Around 14 per cent of retired and semi-retired people aged over 55 took regulated advice before retiring, with the “vast majority” instead taking a DIY approach or undertaking no planning at all, research from Just Group has found.

The survey, undertaken by Opinium, revealed that 10 per cent of retirees aged 55 or over had taken advise from their own adviser, whilst 4 per cent saw an adviser arranged by their employer, and 4 per cent used the free Pension Wise guidance Service.

In contrast, four in ten (40 per cent) of retirees took a DIY approach, conducting their own review of their personal finances to assess their income and outgoings in retirement, although this was more prominent amongst men, with 51 per cent taking a DIY approach, compared to 27 per cent of women.

In addition to this, nearly a third (30 per cent) of people stated that they didn’t do any financial assessments before retiring, increasing to 51 per cent amongst those who retired when they started to receive their pension.

Furthermore, around one in eight (13 per cent) said that they had no time to plan because they were forced to retire, although there was a gender split, as this increased to 17 per cent amongst women, compared 10 per cent amongst men.

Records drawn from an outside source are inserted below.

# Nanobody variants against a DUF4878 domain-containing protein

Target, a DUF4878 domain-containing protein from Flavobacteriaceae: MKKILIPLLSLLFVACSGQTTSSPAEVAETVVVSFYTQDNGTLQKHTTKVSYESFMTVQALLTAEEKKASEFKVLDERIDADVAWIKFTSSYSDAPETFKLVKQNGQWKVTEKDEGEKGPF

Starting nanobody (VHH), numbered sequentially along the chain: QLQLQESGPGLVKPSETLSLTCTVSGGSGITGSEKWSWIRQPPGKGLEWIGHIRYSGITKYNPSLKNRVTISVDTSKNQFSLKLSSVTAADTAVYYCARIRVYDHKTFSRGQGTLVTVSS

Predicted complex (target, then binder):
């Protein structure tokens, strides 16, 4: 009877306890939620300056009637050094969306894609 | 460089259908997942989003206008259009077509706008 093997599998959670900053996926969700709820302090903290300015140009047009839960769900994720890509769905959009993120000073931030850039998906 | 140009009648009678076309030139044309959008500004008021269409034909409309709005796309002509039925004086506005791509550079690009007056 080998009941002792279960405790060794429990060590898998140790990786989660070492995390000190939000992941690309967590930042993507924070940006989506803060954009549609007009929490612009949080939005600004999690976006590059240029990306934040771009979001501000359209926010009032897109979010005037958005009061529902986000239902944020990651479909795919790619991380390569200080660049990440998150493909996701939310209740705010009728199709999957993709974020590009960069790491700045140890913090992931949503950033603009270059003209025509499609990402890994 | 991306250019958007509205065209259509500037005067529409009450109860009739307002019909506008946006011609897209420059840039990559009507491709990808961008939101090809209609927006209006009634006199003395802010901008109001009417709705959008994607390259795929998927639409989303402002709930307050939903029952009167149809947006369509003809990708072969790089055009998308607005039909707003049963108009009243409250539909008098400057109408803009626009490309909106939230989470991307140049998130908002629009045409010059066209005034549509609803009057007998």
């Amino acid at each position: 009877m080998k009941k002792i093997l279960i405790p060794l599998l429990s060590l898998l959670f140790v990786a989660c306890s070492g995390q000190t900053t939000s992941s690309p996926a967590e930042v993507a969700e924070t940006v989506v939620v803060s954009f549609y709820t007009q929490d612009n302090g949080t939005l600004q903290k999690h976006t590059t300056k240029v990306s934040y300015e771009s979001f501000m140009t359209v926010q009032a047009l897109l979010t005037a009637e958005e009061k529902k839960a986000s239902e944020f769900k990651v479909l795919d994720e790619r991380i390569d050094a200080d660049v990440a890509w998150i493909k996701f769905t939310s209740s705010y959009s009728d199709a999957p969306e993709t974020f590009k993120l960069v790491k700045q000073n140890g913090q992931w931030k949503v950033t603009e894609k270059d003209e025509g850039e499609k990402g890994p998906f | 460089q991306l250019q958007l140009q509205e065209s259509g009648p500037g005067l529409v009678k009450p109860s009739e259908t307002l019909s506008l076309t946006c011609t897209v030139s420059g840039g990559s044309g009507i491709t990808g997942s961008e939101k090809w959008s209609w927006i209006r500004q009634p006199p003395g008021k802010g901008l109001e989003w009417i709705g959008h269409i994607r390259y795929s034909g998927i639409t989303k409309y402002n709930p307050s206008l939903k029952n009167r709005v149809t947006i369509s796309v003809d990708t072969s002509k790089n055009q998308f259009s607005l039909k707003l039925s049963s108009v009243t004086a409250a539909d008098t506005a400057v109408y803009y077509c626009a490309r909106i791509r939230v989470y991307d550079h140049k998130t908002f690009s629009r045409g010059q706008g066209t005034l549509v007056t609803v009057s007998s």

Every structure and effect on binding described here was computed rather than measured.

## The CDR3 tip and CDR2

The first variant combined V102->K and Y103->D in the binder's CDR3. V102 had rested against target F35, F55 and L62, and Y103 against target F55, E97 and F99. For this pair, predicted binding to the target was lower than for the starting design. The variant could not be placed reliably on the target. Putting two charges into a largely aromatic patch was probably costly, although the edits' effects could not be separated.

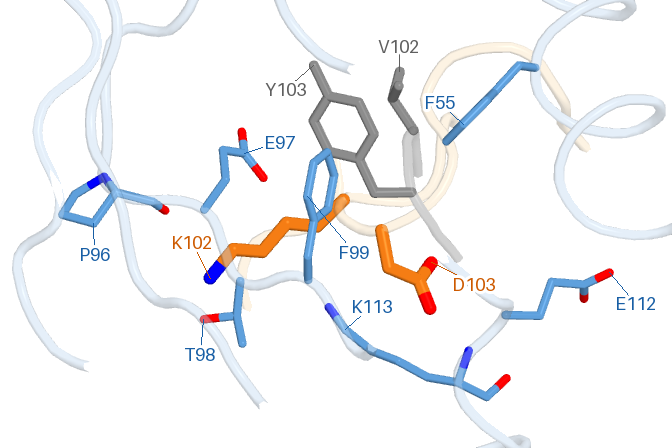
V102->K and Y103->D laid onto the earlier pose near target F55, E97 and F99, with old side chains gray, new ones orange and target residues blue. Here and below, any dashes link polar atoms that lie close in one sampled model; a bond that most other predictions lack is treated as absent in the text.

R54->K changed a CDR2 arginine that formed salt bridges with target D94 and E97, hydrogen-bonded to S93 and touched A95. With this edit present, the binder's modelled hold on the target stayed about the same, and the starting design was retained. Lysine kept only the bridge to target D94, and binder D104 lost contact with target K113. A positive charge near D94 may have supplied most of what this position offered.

Alongside gender differences, the research suggested that younger retirees were more likely to have planned their retirement than older age groups, as 18 per cent of retirees aged 55-64 saw a financial adviser and 51 per cent conducted their own financial review, compared to 12 per cent and 41 per cent, respectively, amongst 65-74 year olds.

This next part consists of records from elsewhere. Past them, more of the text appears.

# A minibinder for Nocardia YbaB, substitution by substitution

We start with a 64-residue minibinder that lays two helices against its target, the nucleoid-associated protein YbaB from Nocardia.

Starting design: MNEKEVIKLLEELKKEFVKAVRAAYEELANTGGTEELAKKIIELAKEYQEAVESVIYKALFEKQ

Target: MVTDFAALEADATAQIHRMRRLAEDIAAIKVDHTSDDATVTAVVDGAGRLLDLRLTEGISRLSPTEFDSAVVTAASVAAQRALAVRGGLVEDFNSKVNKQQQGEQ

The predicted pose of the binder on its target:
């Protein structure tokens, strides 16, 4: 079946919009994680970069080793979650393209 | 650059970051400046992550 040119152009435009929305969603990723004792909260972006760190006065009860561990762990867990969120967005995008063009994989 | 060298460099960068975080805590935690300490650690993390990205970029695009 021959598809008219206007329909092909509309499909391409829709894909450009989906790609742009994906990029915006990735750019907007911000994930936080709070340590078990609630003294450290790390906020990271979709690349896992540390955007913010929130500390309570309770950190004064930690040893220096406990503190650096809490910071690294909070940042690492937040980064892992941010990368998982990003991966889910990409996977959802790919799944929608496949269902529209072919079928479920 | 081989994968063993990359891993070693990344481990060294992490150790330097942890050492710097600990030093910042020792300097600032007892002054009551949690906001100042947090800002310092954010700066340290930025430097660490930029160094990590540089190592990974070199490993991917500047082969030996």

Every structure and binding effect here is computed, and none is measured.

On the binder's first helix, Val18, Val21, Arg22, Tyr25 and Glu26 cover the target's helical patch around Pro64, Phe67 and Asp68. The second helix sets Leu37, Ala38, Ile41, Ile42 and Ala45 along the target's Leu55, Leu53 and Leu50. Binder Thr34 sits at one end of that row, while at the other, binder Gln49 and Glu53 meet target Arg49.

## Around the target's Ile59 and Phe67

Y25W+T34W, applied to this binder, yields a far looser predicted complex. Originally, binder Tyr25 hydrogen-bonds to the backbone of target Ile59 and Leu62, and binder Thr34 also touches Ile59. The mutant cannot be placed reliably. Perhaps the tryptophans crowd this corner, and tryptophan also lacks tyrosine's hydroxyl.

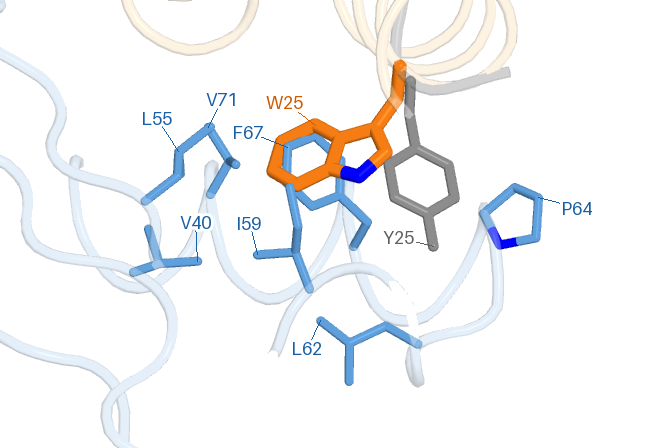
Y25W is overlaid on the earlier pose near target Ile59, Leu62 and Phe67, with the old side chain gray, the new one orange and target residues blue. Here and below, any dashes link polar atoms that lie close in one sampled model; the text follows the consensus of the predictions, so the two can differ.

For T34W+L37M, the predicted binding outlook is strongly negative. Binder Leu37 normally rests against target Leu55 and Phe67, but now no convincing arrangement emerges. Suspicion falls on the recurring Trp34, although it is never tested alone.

More than double the number of people aged 65-74 also said they did not review their finances (31 per cent) compared to those aged 55-64 (15 per cent).

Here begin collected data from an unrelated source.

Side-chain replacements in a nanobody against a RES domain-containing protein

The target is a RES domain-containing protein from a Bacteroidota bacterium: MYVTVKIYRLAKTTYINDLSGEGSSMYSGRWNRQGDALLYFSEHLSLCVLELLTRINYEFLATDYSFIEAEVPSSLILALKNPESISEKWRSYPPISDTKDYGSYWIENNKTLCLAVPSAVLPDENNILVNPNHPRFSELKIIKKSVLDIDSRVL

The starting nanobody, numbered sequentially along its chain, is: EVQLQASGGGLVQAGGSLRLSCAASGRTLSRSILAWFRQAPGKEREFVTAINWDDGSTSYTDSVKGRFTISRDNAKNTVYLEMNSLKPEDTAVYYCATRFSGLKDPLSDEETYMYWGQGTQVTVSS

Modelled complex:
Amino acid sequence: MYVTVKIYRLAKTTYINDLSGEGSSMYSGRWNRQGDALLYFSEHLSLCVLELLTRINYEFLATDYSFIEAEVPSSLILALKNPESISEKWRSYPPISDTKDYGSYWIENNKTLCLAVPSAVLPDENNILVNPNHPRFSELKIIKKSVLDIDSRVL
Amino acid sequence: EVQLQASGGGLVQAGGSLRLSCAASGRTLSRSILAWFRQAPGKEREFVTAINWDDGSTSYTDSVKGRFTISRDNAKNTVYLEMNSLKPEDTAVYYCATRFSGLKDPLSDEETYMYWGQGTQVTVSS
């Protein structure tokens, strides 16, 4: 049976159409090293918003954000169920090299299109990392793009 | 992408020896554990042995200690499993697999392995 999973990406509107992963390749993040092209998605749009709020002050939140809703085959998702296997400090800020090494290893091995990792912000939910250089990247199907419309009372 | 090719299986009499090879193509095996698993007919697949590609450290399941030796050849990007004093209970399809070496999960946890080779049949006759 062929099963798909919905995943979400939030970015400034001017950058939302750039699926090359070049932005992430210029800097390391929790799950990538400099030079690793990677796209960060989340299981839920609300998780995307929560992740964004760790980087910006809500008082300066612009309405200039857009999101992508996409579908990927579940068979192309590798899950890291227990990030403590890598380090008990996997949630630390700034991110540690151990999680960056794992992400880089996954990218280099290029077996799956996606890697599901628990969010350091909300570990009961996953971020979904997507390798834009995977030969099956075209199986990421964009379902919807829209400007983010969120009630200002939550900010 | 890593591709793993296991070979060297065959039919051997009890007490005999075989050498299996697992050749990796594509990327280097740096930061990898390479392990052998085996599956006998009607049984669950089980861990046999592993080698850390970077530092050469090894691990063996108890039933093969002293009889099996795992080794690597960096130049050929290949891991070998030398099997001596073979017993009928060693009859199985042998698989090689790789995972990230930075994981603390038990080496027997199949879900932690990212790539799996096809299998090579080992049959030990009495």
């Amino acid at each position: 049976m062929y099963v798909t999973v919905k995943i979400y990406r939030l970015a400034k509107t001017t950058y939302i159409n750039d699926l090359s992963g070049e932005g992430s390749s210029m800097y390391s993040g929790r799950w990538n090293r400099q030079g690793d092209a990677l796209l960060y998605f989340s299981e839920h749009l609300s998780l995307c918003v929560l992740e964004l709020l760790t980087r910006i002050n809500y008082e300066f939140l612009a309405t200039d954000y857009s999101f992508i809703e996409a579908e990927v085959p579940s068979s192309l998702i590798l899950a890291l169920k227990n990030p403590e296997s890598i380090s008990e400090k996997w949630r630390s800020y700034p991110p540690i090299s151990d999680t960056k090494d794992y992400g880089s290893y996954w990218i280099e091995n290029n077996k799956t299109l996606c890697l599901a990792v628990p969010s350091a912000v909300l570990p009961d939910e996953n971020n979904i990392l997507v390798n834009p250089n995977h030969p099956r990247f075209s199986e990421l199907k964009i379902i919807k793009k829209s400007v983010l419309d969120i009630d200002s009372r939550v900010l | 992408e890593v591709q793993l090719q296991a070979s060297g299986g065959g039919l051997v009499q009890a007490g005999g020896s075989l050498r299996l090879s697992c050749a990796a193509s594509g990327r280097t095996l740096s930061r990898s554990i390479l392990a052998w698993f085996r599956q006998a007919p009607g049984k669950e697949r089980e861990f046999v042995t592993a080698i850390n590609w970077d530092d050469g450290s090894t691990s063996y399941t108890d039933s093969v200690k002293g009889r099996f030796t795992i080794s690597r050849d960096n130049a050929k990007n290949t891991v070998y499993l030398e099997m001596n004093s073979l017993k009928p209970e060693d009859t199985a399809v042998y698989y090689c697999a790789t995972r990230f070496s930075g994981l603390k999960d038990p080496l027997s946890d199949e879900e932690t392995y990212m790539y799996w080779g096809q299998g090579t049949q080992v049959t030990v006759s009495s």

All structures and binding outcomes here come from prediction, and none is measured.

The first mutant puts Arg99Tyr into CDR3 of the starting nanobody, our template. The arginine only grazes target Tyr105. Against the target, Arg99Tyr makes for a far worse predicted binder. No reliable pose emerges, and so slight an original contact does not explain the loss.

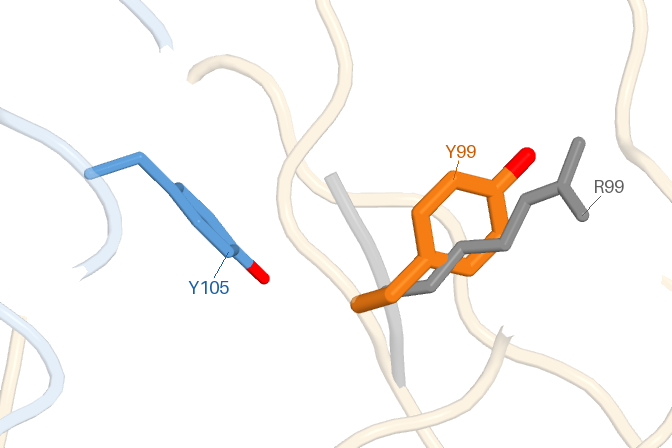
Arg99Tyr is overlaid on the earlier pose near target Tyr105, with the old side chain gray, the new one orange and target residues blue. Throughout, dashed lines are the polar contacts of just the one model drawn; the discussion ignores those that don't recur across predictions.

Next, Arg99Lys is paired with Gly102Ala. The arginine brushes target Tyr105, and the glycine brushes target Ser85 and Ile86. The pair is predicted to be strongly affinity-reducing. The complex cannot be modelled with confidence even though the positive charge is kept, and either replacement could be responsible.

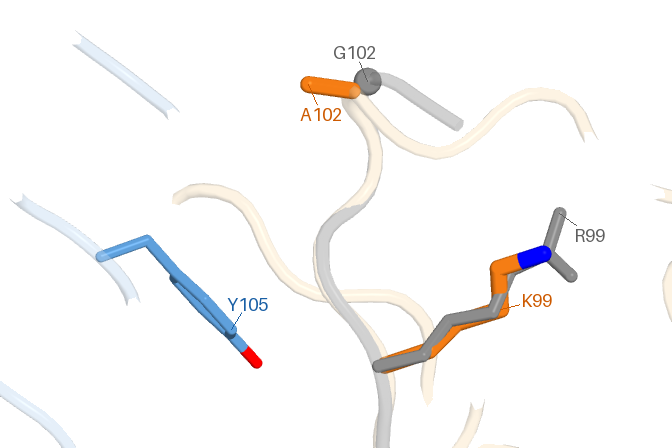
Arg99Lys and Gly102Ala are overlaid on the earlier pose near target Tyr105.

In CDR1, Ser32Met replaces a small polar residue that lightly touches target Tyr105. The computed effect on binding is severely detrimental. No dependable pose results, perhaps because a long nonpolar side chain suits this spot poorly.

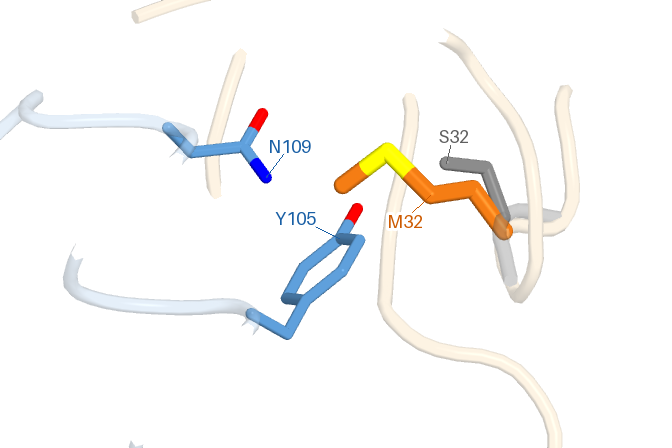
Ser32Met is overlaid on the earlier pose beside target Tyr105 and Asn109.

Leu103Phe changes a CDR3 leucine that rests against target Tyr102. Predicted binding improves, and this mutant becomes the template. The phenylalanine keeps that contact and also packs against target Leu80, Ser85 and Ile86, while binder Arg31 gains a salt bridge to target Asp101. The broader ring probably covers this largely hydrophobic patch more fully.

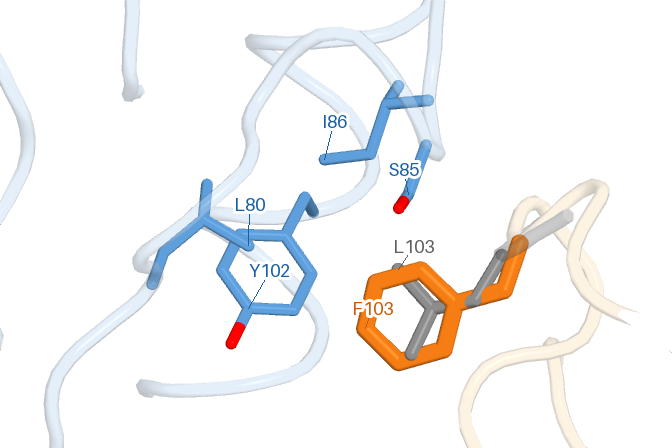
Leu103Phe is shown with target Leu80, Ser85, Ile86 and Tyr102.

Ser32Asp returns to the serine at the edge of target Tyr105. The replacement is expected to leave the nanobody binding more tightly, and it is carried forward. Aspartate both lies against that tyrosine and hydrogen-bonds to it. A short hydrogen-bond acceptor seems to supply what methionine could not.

However, whilst a higher proportion of those aged 55-64 used Pension Wise, 9 per cent compared to 4 per cent amongst older retirees, Just Group noted that this was “still far below the government’s stated ambition to make it ‘the norm’”.

Commenting on the findings, Just Group group communications director, Stephen Lowe, said: “Stopping full-time work is a huge financial step and involves complex choices. Yet most people take a DIY approach and go it alone rather than engaging professional help.

“While not everybody will have access to an adviser or will want to pay for regulated advice, that doesn’t explain the very low number benefitting from the free guidance from Pension Wise which is available to all those aged 50+ with a defined contribution pension.

"State pension age still remains a key anchor point for giving up work. While early retirees are more likely to have made financial plans, those retiring at state pension age are more likely to say they didn’t plan, they just retired."

Lowe also highlighted the figures as demonstration of the scope for advice firms to broaden their offering to appeal to the army of ‘DIY’ retirees, as well as reinforcing the argument for automatically booking Pension Wise appointments for those aged 50.

“Our research shows that if a Pension Wise appointment was automatically booked, only 1-in-25 (4 per cent) of those aged 45+ with a defined contribution pension would opt out," he said.

“There is support from the industry, charities, Money and Pension Service and consumer groups for a pilot scheme to test the effectiveness of automatic booking which we believe offers the best measure strong enough to achieve the government’s objective of making Pension Wise use the ‘norm’ among people needing to make the best of their pension savings.”